Provides expertise to HCPs and key stakeholders in the TA; Develops strong medical, scientific partnership with external key stakeholders. Acts as a trusted and credible medical scientific partner by engaging in scientific/ medical exchange with HCPs/ stakeholders as appropriate.
Represents local medical Affairs for the TA for internal and external key stakeholders, and close collaborates with regional and global medical team of the TA.
Leads the management of research projects like IITs, SRAs, phase IV studies, registries, ensuring proper documentation and managing oversight as appropriate.
Communicates clearly appropriate scientific information and data, answering accurately to unsolicited external medical inquiries, according to local laws, external and internal regulations.
Conducts/attends/presents at Advisory Boards initiated by the affiliate organization if there is a clear need for specific medical input.
Defines, organizes and implements medical education events and meetings on face-to-face or virtual base for different stakeholders.
Defines, organizes and implements medical projects, such as Patients support Programs, Early Access programs on need, to provide patients access to therapies, according to local laws, external and internal regulations.
Develops and prepares scientific documents for healthcare professionals in close cooperation with the brand team and with EU+
Develops and maintains up-to-date knowledge of the therapy areas by reviewing the literature, clearly communicate accurate scientific information on purpose to Key Medical Experts and key stakeholders, leading or participating in cross-functional interactions (e.g., scientific congresses, advisory boards, symposia)
Responsible for budget calculation and overview related to medical activities.
Reviews promotional and scientific materials for medical accuracy and compliance with applicable guidelines and regulations
Develops KME- and Stakeholder Engagement Plans in accordance with the overall strategic brand plans, in close collaboration with Medical Director and Leadership Team.

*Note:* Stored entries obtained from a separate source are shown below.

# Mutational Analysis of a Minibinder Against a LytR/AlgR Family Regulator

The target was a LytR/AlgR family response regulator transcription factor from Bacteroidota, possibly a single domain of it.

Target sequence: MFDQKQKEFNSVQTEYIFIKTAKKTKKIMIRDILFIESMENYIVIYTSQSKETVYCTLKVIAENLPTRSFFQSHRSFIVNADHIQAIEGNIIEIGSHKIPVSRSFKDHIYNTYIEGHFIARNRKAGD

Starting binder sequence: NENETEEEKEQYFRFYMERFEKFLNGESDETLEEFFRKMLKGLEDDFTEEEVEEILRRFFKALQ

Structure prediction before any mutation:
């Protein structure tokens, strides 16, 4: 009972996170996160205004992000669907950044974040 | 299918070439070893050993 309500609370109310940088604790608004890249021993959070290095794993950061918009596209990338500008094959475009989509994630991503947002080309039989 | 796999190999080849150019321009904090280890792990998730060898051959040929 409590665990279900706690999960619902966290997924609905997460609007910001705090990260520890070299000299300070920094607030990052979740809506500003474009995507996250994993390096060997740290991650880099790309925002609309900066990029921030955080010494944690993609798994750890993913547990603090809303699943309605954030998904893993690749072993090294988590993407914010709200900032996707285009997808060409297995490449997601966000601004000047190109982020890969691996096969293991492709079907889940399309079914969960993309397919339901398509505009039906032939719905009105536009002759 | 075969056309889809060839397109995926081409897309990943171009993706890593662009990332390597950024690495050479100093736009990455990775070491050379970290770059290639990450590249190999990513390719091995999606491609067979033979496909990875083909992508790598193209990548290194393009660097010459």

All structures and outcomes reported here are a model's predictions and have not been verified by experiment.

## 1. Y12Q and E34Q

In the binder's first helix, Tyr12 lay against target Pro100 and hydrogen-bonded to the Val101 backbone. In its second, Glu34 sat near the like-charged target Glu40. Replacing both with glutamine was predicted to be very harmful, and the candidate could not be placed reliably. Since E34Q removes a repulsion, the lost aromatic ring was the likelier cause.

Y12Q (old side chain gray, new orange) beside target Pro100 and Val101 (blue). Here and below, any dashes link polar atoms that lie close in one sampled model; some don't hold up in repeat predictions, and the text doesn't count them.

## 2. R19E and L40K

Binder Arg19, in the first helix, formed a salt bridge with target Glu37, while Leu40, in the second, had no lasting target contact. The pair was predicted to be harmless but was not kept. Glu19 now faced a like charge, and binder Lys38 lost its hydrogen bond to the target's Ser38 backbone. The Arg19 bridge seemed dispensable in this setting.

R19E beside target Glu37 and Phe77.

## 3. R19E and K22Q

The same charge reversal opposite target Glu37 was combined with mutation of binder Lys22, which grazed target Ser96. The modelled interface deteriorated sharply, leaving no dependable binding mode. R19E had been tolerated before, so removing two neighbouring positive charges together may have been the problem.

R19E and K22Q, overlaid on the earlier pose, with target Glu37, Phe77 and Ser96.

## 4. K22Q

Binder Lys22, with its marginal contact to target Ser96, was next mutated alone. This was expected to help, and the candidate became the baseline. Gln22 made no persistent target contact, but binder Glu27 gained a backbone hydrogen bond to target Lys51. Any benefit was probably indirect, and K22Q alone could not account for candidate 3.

Provides local support for Drug Safety, Medical Information and Clinical Research/GCO as appropriate
Provides medical support on regulatory strategies for registration of new products or line extensions, to market access and marketing in product and pricing strategies.

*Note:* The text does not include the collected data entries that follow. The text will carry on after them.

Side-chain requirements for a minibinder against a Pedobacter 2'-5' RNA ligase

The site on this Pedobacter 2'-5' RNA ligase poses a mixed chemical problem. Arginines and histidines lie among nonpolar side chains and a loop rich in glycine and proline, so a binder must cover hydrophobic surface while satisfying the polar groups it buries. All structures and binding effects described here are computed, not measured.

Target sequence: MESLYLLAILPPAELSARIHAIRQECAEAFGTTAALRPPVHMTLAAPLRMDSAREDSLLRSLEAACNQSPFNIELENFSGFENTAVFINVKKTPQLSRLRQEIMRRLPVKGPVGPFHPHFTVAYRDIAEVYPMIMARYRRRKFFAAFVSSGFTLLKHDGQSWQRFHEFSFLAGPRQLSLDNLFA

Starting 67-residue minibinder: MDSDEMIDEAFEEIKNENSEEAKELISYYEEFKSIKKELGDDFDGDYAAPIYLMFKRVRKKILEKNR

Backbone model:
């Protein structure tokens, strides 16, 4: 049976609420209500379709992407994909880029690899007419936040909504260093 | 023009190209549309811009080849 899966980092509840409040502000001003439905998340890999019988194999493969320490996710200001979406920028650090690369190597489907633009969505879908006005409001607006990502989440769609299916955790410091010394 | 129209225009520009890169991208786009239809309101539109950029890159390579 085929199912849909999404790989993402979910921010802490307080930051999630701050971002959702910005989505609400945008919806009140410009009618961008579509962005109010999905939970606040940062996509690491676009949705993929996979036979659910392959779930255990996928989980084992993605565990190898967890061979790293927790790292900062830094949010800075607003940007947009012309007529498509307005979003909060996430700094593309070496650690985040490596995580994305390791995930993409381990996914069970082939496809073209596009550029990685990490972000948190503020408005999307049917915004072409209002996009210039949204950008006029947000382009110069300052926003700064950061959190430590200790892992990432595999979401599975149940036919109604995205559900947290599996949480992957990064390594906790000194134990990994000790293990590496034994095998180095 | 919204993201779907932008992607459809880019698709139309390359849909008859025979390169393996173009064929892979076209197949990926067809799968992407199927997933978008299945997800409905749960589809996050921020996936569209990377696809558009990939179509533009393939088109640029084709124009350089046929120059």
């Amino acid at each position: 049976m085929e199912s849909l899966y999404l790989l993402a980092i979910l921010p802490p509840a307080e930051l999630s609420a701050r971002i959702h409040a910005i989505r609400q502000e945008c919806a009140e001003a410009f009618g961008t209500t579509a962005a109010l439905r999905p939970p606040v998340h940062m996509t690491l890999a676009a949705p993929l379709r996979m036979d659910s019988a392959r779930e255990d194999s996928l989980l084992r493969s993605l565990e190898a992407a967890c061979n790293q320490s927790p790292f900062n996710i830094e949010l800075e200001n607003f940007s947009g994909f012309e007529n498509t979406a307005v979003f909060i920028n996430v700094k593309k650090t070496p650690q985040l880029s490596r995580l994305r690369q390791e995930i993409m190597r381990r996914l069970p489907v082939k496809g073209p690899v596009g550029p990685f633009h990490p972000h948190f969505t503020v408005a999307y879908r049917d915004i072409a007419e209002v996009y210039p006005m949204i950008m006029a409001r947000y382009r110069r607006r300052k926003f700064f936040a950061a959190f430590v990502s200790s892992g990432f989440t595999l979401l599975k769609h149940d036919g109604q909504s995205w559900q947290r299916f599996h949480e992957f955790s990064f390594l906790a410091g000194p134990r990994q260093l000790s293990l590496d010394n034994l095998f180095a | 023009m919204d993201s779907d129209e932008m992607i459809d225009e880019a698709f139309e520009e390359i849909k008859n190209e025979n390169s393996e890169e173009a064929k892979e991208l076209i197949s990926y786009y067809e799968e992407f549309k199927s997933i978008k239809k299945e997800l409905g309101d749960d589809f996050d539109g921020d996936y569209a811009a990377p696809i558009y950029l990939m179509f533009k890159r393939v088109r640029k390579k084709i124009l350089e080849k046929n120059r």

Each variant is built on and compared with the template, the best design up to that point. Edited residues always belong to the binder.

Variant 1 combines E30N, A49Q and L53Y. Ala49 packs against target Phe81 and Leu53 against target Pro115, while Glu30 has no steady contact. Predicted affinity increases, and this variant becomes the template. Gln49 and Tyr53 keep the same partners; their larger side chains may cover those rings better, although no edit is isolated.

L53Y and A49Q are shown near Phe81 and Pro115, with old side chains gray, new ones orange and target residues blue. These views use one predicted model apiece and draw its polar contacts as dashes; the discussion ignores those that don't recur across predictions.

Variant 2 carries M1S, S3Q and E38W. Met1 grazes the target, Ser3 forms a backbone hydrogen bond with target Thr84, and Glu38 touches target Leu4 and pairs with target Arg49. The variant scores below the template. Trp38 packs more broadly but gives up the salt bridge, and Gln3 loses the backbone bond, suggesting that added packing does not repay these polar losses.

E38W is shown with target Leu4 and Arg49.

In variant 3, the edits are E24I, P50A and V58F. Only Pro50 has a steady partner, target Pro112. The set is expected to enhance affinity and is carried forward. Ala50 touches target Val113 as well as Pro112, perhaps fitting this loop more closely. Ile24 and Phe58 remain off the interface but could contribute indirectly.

Provides internal medical trainings on disease area and product to local affiliate functions, such as V&A, Marketing, Commercial (ABMs), Government Affairs and communication.
Represents local medical in the local brand team close collaborate with regional SMA medical team and upcoming Gene TAs of rare diseases team and develops strong partnership.
Travel ~20%
Qualifications
Master to Doctorate; Natural Science degree (advanced terminal), Degree preferred: MD, PhD, Master of Science/Biology/Biochemistry, PharmD) or equivalent combination of experience and education.
Min 5+ years of relevant work experience in the pharmaceutical industry (e.g., medical affairs, clinical research)
Relevant work and/or expertise in Neurology, particularly in SMA or rare diseases in Neuromuscular or ophthalmology is a plus
Fluent in German and English; French and Italian are a plus.
Ideally, medical/scientific experience in rare diseases (e.g., in Neurology, Ophthalmology)
Working knowledge of Regulatory Affairs, Value and Access, Drug Safety, Legal and Compliance environment.